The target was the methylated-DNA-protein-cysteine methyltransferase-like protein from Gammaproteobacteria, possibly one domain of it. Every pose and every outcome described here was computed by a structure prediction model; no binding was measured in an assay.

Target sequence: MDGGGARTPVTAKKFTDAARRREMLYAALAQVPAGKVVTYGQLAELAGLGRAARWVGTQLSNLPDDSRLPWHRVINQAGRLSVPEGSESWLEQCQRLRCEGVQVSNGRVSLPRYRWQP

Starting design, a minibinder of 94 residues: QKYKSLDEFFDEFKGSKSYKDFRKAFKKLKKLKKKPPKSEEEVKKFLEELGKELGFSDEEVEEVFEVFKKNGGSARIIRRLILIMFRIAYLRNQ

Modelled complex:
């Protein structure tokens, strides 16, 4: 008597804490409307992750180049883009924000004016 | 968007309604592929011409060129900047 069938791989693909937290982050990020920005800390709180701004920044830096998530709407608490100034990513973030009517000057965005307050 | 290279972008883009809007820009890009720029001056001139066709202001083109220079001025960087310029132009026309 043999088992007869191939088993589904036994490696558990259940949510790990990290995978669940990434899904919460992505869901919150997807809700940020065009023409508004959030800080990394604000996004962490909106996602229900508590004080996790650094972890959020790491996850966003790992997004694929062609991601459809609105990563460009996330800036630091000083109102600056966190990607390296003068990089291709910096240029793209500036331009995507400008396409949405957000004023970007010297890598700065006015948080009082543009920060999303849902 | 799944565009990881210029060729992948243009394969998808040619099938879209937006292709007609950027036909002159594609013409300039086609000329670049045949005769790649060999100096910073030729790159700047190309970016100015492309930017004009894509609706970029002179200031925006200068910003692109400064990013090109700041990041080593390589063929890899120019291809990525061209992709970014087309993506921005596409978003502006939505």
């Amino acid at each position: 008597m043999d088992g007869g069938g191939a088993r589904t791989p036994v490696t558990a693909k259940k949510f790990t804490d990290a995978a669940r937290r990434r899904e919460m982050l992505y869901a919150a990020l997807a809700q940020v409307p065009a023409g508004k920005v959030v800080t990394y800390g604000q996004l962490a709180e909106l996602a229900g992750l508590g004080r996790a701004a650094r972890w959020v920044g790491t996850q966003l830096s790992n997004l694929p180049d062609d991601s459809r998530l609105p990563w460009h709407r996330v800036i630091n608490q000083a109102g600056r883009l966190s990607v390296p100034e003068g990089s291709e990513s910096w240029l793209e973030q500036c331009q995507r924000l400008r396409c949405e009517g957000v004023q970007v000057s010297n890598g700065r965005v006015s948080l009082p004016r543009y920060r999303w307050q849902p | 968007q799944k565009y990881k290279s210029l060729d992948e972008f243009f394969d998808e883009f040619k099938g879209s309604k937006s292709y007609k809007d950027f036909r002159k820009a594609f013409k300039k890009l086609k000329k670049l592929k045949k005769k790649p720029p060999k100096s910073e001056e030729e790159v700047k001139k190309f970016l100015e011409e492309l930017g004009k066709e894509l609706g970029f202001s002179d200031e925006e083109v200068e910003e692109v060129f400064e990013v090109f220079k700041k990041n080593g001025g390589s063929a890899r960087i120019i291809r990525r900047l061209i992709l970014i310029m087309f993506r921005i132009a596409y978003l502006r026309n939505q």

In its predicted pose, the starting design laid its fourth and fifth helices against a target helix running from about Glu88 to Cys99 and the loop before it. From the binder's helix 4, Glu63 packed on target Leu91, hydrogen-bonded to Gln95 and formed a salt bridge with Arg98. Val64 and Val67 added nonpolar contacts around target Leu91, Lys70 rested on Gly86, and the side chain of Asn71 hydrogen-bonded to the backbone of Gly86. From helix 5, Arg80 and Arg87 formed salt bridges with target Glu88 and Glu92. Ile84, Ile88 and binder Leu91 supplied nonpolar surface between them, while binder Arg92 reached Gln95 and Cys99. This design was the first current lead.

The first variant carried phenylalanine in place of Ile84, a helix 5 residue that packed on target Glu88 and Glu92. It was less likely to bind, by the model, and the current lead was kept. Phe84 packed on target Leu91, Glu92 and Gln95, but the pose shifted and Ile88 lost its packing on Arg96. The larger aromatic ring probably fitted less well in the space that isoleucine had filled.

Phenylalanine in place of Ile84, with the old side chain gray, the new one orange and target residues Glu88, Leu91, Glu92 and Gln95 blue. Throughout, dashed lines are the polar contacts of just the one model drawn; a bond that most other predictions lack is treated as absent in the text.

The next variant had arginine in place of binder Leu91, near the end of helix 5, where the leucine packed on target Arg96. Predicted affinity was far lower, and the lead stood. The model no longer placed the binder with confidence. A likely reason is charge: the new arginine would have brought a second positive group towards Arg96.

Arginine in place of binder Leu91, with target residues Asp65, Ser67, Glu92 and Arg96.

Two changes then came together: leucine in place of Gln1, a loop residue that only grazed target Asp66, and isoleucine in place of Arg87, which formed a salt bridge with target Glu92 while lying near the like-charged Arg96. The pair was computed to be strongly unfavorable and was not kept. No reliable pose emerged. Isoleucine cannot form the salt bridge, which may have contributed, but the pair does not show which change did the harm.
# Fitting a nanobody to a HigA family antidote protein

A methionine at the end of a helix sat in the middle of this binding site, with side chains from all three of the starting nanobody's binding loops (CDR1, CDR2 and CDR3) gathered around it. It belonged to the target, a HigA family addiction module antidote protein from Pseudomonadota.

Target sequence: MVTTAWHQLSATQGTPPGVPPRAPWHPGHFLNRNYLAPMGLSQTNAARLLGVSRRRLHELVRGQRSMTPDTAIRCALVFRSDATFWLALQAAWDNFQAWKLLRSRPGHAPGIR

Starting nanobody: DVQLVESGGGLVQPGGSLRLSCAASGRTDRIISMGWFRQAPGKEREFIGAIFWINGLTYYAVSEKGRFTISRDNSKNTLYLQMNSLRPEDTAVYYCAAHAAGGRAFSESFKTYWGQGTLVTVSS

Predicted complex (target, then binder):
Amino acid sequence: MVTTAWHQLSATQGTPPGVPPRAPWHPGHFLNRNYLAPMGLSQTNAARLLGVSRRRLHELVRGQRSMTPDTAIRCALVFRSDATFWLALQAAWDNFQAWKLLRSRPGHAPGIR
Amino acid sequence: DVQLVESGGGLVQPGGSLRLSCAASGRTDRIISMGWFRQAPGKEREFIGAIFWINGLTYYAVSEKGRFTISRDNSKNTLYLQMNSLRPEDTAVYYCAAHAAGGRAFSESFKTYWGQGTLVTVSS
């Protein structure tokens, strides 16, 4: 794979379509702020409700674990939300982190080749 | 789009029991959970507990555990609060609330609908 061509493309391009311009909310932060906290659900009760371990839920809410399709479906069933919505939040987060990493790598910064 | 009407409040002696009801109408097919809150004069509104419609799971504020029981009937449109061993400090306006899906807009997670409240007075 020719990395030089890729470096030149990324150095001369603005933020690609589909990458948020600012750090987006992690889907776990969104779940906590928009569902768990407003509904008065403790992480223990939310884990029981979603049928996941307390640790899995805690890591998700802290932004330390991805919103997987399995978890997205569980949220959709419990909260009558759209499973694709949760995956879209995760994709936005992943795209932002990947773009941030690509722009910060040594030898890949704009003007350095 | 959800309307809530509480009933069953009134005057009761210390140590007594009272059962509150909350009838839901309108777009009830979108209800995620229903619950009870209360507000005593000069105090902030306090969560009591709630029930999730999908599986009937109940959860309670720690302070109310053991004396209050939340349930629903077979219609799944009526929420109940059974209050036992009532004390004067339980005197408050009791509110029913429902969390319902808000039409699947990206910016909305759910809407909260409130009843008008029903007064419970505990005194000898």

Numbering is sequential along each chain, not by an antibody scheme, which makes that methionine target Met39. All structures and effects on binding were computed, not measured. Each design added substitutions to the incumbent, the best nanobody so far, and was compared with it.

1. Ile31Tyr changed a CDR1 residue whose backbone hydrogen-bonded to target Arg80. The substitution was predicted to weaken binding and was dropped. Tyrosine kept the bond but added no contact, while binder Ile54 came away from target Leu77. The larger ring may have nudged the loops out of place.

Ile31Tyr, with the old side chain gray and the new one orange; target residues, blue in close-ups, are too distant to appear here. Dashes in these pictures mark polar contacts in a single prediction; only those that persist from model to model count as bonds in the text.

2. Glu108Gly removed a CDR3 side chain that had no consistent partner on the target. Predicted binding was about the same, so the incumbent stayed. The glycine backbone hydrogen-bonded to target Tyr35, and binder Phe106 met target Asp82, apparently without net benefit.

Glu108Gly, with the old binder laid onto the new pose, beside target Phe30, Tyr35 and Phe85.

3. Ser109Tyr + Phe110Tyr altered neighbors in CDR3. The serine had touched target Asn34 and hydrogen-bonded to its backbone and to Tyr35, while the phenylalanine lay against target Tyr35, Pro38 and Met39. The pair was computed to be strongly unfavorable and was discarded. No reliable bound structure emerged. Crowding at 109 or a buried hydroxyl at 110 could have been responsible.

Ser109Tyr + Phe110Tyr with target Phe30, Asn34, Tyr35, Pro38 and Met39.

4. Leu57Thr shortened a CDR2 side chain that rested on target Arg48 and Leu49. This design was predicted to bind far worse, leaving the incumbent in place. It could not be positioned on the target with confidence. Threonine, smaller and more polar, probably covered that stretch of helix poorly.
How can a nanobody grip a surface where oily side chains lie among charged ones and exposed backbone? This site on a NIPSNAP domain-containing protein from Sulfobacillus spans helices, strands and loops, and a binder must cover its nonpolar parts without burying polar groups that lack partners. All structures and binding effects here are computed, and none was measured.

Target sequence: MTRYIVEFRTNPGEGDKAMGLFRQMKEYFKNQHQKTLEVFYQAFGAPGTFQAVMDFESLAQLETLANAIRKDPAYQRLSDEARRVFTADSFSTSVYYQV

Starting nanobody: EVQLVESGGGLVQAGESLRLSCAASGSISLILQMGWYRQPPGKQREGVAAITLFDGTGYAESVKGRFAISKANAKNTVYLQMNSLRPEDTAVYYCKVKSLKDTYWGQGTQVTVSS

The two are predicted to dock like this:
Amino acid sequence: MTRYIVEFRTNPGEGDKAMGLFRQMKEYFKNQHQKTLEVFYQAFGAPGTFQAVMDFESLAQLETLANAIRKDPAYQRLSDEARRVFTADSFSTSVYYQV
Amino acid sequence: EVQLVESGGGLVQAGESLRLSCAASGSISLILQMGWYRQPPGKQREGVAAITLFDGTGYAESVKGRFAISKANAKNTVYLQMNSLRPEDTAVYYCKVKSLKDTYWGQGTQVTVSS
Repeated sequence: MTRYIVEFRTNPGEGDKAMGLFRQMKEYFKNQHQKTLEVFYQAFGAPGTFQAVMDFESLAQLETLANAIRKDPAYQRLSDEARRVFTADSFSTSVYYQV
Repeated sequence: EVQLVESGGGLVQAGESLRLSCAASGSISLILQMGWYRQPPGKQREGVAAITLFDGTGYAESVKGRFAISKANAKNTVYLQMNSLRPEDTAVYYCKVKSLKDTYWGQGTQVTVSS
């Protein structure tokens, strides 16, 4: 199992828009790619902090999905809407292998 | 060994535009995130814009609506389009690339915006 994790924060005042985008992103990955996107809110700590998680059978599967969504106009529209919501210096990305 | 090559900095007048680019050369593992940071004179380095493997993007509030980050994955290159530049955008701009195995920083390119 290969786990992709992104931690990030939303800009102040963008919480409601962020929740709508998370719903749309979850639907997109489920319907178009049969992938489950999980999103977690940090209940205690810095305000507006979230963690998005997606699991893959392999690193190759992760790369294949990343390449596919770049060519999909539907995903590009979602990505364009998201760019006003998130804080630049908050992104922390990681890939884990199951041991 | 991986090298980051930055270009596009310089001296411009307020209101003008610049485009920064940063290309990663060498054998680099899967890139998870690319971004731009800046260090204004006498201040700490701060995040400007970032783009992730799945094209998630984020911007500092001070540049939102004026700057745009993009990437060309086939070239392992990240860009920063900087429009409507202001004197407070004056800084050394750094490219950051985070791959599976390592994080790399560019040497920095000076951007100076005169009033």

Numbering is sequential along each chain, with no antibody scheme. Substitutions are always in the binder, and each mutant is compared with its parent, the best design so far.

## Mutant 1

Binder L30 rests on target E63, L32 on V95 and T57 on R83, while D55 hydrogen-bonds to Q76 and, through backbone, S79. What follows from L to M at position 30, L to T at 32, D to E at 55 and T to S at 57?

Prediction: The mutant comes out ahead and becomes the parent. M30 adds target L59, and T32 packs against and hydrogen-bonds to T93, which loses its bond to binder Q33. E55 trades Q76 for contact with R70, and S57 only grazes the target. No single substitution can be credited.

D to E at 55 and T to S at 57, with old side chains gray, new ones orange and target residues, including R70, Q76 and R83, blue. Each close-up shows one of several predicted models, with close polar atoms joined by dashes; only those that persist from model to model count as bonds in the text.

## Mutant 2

**Assignment:**
A faithful copy is required of the lines from the one with "Numbering is sequential along each chain, with" through the last line of the data; please add nothing.

**Exercise output:**
Numbering is sequential along each chain, with no antibody scheme. Substitutions are always in the binder, and each mutant is compared with its parent, the best design so far.

## Mutant 1

Binder L30 rests on target E63, L32 on V95 and T57 on R83, while D55 hydrogen-bonds to Q76 and, through backbone, S79. What follows from L to M at position 30, L to T at 32, D to E at 55 and T to S at 57?

Prediction: The mutant comes out ahead and becomes the parent. M30 adds target L59, and T32 packs against and hydrogen-bonds to T93, which loses its bond to binder Q33. E55 trades Q76 for contact with R70, and S57 only grazes the target. No single substitution can be credited.

D to E at 55 and T to S at 57, with old side chains gray, new ones orange and target residues, including R70, Q76 and R83, blue. Each close-up shows one of several predicted models, with close polar atoms joined by dashes; only those that persist from model to model count as bonds in the text.

## Mutant 2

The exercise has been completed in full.